Its weaknesses may include nostalgia or sentimentality. Its customary form is the sketch or short story, although Hamlin Garland argued for the novel of local color. Regional literature incorporates the broader concept of sectional differences, although Judith Fetterley and Marjorie Pryse have argued convincingly that the distinguishing characteristic that separates "local color" writers from "regional" writers is instead the exploitation of and condescension toward their subjects that the local color writers demonstrate.

One definition of the difference between realism and local color is Eric Sundquist's: "Economic or political power can itself be seen to be definitive of a realist aesthetic, in that those in power (say, white urban males) have been more often judged 'realists,' while those removed from the seats of power (say, Midwesterners, blacks, immigrants, or women) have been categorized as regionalists."

Many critics, including Amy Kaplan ("Nation, Region, and Empire" in the Columbia Literary History of the United States) and Richard Brodhead (Cultures of Letters), have argued that this literary movement contributed to the reunification of the country after the Civil War and to the building of national identity toward the end of the nineteenth century. According to Brodhead, "regionalism's representation of vernacular cultures as enclaves of tradition insulated from larger cultural contact is palpably a fiction . . . its public function was not just to mourn lost cultures but to purvey a certain story of contemporary cultures and of the relations among them". In chronicling the nation's stories about its regions and mythical origins, local color fiction through its presence—and, later, its absence—contributed to the narrative of unified nationhood that late nineteenth-century America sought to construct.

US Regional Writers

New England regional writers

  • Stephen King

  • Harriet Beecher Stowe

  • Mary E. Wilkins Freeman

  • Harry Baughlicher

  • Sarah Orne Jewett

Southern regional writers

  • William Faulkner

  • Harper Lee

  • Mark Twain

  • Charles W. Chesnutt

  • Kate Chopin

Midwestern regional writers

  • Willa Cather

  • E.W. Howe

  • James Whitcomb Riley

  • Sinclair Lewis

Western & Others

  • Bret Harte

  • David Lee, Utah

  • Kyle McCormick

  • John Steinbeck, Central California

Slave narrative

The slave narrative is a literary form which grew out of the written accounts of enslaved Africans in Britain and its colonies, including the later United States, Canada and Caribbean nations. Some six thousand former slaves from North America and the Caribbean gave accounts of their lives during the 18th and 19th centuries, with about 150 narratives published as separate books or pamphlets. In the 1930s in the United States, during the Great Depression, additional oral narratives on life during slavery were collected by writers sponsored and published by the Works Progress Administration (WPA) of the President Franklin D. Roosevelt's administration.
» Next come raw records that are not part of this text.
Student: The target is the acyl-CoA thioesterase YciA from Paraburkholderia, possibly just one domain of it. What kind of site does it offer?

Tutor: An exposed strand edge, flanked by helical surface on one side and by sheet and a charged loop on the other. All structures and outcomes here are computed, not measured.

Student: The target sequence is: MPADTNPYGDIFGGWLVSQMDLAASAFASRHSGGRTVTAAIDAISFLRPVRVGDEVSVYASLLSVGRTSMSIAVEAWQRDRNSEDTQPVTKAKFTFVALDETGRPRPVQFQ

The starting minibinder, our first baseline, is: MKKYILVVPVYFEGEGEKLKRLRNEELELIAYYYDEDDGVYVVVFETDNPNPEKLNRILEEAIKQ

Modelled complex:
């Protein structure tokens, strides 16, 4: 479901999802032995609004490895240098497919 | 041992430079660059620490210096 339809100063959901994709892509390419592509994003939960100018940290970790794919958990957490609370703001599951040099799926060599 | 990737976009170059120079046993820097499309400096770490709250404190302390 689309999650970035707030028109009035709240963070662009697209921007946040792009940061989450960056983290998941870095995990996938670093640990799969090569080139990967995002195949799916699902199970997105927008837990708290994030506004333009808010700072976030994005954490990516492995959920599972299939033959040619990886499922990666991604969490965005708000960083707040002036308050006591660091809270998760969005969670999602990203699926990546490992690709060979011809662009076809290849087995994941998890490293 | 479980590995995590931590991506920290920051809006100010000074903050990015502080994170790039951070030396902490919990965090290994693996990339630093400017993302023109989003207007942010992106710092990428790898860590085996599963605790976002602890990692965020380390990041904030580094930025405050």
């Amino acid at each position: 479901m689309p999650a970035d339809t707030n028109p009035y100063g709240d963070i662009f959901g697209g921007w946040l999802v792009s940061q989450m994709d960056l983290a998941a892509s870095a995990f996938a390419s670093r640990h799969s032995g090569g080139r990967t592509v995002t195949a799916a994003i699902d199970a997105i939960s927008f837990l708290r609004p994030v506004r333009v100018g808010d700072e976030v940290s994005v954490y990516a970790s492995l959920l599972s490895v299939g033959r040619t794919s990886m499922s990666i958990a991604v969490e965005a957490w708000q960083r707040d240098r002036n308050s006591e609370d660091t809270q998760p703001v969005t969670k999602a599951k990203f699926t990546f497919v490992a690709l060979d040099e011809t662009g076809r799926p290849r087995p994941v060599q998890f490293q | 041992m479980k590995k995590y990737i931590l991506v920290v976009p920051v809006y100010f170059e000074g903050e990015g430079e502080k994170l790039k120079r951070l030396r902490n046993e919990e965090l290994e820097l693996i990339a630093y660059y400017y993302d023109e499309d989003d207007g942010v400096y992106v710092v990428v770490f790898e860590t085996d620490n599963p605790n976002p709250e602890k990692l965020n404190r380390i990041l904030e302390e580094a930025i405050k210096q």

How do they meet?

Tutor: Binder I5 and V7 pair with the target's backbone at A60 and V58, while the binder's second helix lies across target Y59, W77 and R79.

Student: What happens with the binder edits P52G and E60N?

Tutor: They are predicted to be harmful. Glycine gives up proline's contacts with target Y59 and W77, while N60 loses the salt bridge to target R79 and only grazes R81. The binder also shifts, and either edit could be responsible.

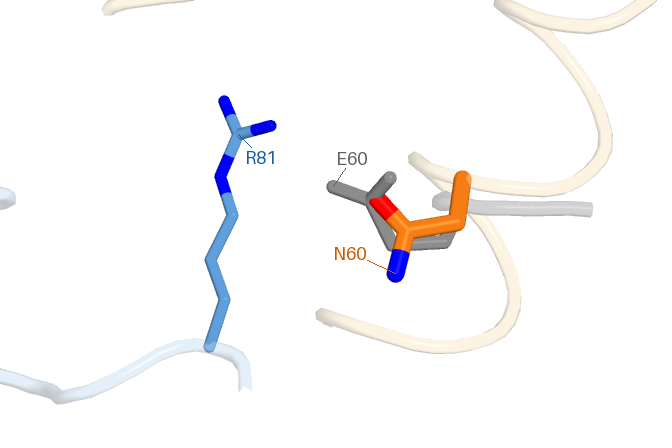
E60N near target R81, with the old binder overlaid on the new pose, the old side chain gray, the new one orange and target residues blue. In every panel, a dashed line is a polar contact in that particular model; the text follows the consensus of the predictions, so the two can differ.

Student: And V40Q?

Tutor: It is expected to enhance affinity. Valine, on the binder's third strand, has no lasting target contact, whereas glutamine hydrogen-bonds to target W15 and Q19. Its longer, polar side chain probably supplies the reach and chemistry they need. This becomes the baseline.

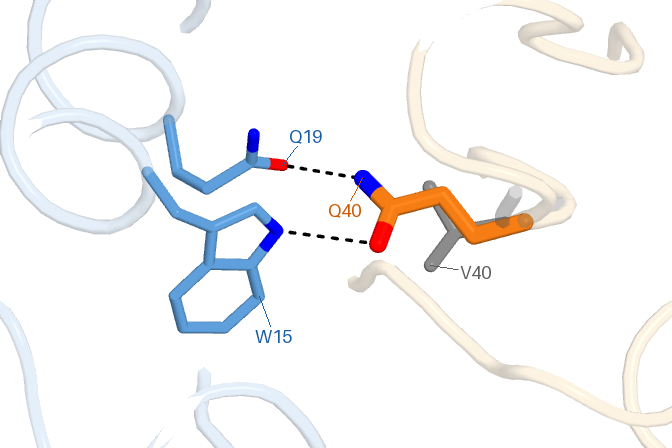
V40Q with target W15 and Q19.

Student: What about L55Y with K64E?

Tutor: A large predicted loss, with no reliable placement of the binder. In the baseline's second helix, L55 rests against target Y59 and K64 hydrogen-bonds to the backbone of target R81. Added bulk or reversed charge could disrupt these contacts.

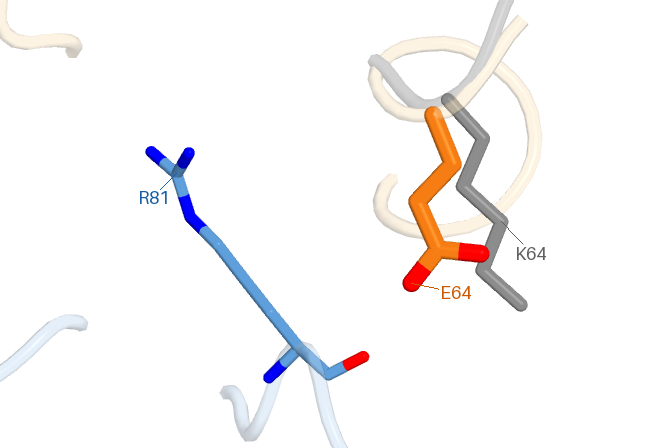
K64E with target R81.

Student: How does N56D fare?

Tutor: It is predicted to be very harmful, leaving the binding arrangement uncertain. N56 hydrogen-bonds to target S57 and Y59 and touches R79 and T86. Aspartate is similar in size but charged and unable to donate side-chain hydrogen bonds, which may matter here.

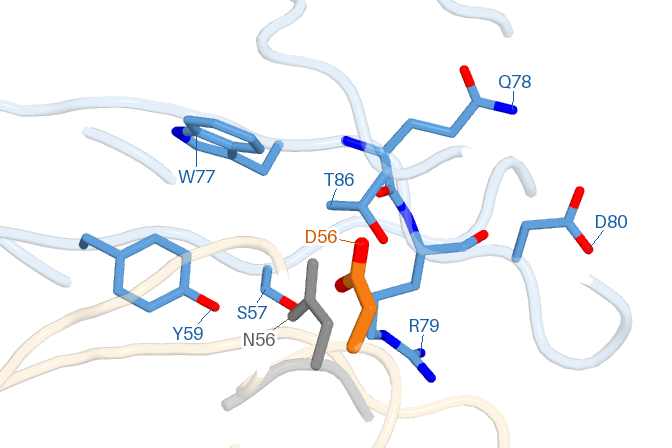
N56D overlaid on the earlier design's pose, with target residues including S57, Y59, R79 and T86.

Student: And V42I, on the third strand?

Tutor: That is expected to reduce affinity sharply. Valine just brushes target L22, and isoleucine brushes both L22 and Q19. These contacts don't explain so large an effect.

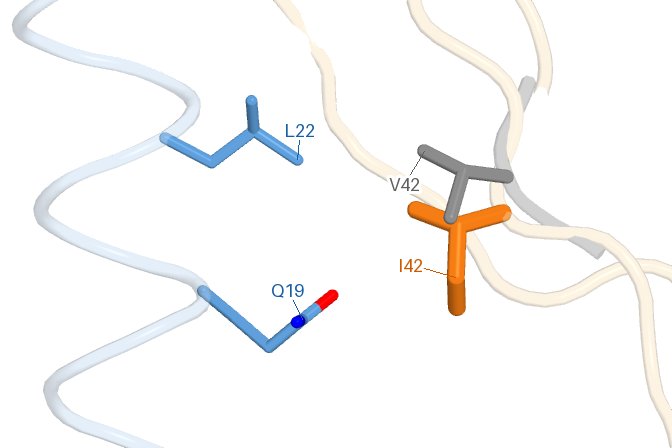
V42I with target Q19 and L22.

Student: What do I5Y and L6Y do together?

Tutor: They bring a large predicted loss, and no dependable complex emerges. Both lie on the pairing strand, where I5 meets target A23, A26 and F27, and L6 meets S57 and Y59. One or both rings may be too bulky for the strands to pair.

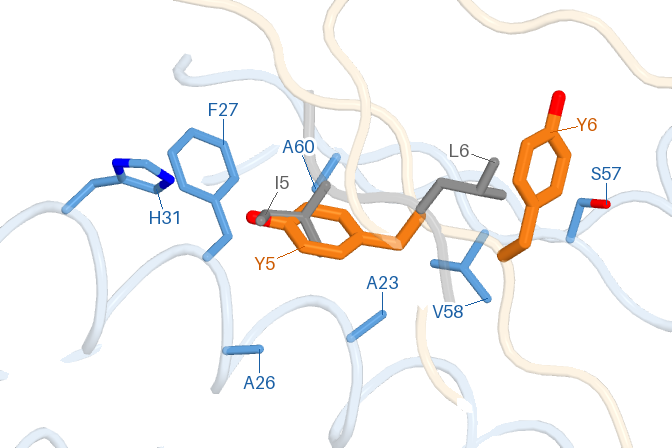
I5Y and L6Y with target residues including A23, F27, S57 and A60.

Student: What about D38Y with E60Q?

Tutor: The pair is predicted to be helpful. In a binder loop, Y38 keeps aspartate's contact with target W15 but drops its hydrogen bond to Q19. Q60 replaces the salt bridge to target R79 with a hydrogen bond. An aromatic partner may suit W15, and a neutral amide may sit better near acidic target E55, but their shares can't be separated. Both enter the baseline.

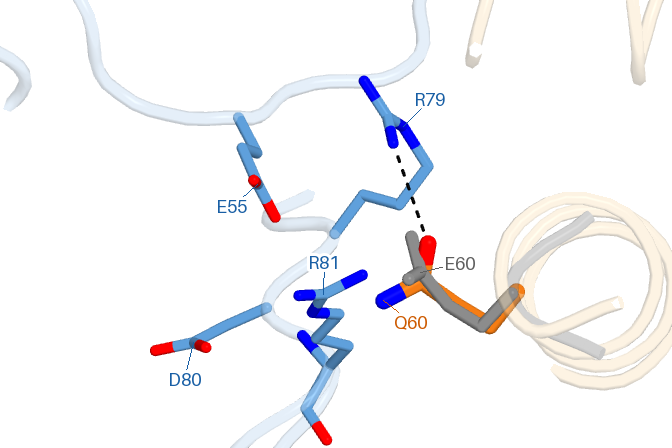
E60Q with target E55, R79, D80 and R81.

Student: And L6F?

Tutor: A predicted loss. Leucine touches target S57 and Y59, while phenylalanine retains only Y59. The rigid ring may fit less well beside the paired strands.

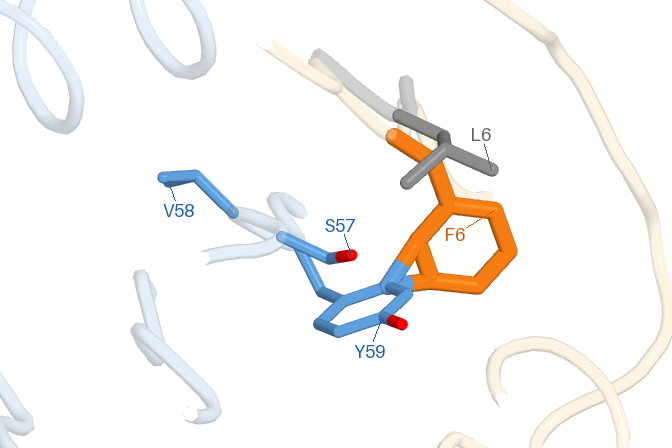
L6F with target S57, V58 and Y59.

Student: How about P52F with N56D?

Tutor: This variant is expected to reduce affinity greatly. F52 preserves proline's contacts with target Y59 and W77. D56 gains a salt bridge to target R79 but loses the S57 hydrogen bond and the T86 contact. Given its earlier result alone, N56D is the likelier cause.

Some of the earliest memoirs of enslavement were written by white Europeans and Americans captured and enslaved in North Africa, usually by Barbary pirates. These were part of a broad category of "captivity narratives", which later included accounts by colonists and American settlers in North America and the United States who were captured and held by Native Americans. Several well-known ones were published before the American Revolution. Later accounts were by Americans captured by western tribes during 19th century migrations.

In addition, the division between slaves and prisoners of war, for example, was not always clear. A broader name for the genre is "captivity literature". As more attention is paid to the problem of contemporary slavery in the 20th and 21st centuries, additional slave narratives are written and published.